If a line in the data below contains "domain", copy it.

[[ The data open ]]

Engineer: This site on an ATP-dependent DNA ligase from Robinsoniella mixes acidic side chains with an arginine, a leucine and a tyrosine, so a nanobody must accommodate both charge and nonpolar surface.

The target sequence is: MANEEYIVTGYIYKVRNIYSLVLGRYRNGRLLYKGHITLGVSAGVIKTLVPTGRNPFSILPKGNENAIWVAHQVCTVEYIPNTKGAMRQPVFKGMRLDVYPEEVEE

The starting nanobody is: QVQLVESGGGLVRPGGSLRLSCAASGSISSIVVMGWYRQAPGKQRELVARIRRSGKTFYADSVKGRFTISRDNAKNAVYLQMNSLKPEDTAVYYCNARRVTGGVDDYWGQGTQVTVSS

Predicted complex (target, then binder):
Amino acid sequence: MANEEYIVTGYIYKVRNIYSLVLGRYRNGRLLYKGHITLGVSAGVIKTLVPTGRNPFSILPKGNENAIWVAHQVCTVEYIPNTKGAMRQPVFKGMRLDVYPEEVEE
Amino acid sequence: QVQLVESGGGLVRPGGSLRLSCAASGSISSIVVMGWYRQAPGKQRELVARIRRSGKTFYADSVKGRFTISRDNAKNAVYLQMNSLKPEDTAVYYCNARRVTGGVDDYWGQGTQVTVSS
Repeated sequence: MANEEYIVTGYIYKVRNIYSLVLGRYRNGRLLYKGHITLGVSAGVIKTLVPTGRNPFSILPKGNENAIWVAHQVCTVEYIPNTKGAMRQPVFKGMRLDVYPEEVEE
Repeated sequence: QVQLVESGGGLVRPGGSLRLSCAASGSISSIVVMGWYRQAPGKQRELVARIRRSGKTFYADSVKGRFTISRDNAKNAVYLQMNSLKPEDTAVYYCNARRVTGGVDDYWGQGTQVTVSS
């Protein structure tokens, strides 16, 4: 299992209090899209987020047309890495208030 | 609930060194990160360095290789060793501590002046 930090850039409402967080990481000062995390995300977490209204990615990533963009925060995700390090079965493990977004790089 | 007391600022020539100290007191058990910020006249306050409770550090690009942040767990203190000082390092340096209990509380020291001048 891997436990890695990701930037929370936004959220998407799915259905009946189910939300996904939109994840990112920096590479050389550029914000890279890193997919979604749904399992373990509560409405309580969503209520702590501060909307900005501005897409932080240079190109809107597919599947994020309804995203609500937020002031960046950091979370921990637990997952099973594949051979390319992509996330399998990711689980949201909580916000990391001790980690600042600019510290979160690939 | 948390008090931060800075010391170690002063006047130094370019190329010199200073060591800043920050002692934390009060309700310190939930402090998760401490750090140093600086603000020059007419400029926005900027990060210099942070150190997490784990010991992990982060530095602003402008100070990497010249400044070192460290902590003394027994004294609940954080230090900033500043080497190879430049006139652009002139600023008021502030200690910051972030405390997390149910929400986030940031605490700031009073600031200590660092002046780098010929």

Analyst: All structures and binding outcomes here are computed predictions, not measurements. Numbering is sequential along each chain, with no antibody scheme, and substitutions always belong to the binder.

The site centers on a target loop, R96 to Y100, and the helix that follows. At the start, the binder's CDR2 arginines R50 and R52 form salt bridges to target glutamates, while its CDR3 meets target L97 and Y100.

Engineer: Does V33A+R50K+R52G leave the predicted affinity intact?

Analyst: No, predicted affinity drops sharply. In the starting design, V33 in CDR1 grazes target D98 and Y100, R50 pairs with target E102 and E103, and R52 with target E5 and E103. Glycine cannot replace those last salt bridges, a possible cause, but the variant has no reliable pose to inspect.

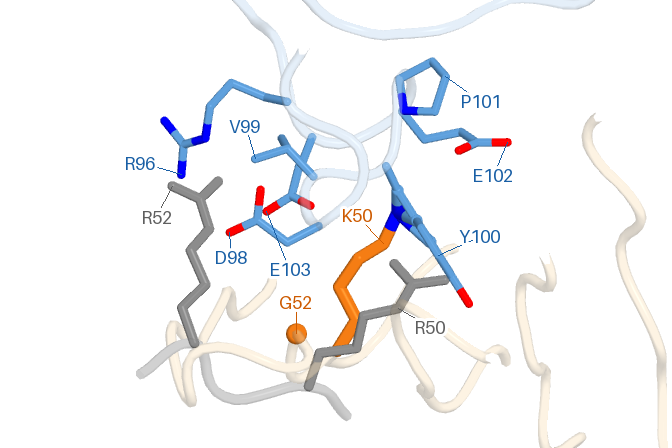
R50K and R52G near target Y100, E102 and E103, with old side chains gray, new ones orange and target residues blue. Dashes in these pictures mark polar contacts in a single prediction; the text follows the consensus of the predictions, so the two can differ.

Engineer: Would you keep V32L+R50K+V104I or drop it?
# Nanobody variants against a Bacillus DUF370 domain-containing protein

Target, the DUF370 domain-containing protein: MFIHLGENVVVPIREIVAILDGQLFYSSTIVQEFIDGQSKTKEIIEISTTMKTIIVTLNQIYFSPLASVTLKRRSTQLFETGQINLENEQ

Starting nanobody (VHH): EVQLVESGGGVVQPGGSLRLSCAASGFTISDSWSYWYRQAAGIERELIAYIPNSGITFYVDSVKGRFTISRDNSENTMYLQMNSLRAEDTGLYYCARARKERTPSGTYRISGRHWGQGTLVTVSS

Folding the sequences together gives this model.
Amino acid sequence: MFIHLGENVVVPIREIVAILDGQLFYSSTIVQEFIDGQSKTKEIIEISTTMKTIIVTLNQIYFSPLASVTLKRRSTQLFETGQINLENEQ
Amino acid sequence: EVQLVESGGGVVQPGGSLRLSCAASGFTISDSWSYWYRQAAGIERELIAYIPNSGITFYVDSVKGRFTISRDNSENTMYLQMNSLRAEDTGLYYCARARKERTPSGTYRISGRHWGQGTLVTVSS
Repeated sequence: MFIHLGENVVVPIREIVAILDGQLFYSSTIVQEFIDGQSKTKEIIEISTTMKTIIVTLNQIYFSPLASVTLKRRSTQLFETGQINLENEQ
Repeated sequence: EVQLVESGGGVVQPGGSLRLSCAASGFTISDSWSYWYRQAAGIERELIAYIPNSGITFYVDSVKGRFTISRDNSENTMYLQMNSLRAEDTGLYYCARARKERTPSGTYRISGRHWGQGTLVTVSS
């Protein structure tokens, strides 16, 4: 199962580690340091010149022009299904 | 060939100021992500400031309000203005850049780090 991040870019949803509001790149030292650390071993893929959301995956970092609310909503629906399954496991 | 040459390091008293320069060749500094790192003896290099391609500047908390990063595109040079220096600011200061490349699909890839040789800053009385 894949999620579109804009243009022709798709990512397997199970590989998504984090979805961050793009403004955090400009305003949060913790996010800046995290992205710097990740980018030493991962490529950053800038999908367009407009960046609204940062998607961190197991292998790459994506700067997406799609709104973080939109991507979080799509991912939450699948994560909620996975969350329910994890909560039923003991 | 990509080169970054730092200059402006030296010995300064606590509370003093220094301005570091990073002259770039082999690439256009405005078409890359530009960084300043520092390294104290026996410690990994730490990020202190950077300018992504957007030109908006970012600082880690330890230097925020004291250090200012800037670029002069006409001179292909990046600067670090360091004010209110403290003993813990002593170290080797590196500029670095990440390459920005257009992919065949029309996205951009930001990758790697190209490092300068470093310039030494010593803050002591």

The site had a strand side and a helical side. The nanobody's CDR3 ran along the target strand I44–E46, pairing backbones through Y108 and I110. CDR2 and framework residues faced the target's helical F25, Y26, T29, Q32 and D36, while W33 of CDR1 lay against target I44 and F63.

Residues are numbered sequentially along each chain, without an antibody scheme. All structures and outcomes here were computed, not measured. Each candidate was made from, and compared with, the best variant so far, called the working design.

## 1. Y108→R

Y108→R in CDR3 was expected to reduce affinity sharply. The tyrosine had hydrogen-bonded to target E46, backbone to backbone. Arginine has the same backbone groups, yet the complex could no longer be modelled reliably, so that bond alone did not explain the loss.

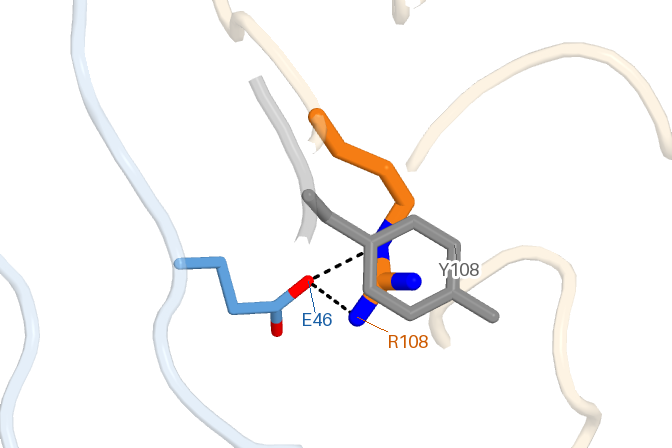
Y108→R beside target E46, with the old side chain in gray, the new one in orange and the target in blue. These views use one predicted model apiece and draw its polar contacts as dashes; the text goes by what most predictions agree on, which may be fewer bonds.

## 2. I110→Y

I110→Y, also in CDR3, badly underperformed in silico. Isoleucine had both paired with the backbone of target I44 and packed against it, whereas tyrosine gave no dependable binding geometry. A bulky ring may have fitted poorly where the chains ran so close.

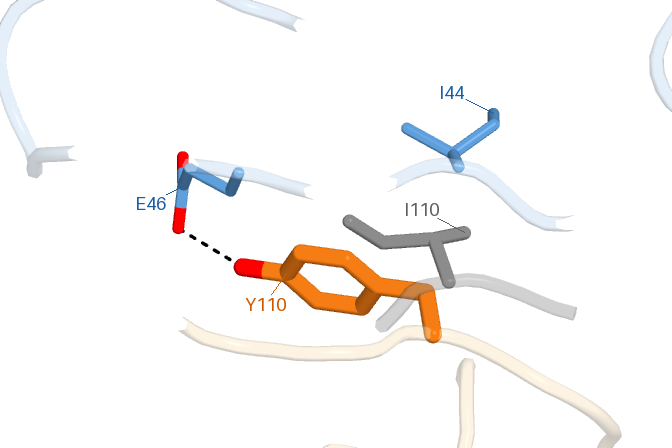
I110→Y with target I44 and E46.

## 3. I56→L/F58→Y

[[ The data closed ]]

Result of the exercise:
# Nanobody variants against a Bacillus DUF370 domain-containing protein
Target, the DUF370 domain-containing protein: MFIHLGENVVVPIREIVAILDGQLFYSSTIVQEFIDGQSKTKEIIEISTTMKTIIVTLNQIYFSPLASVTLKRRSTQLFETGQINLENEQ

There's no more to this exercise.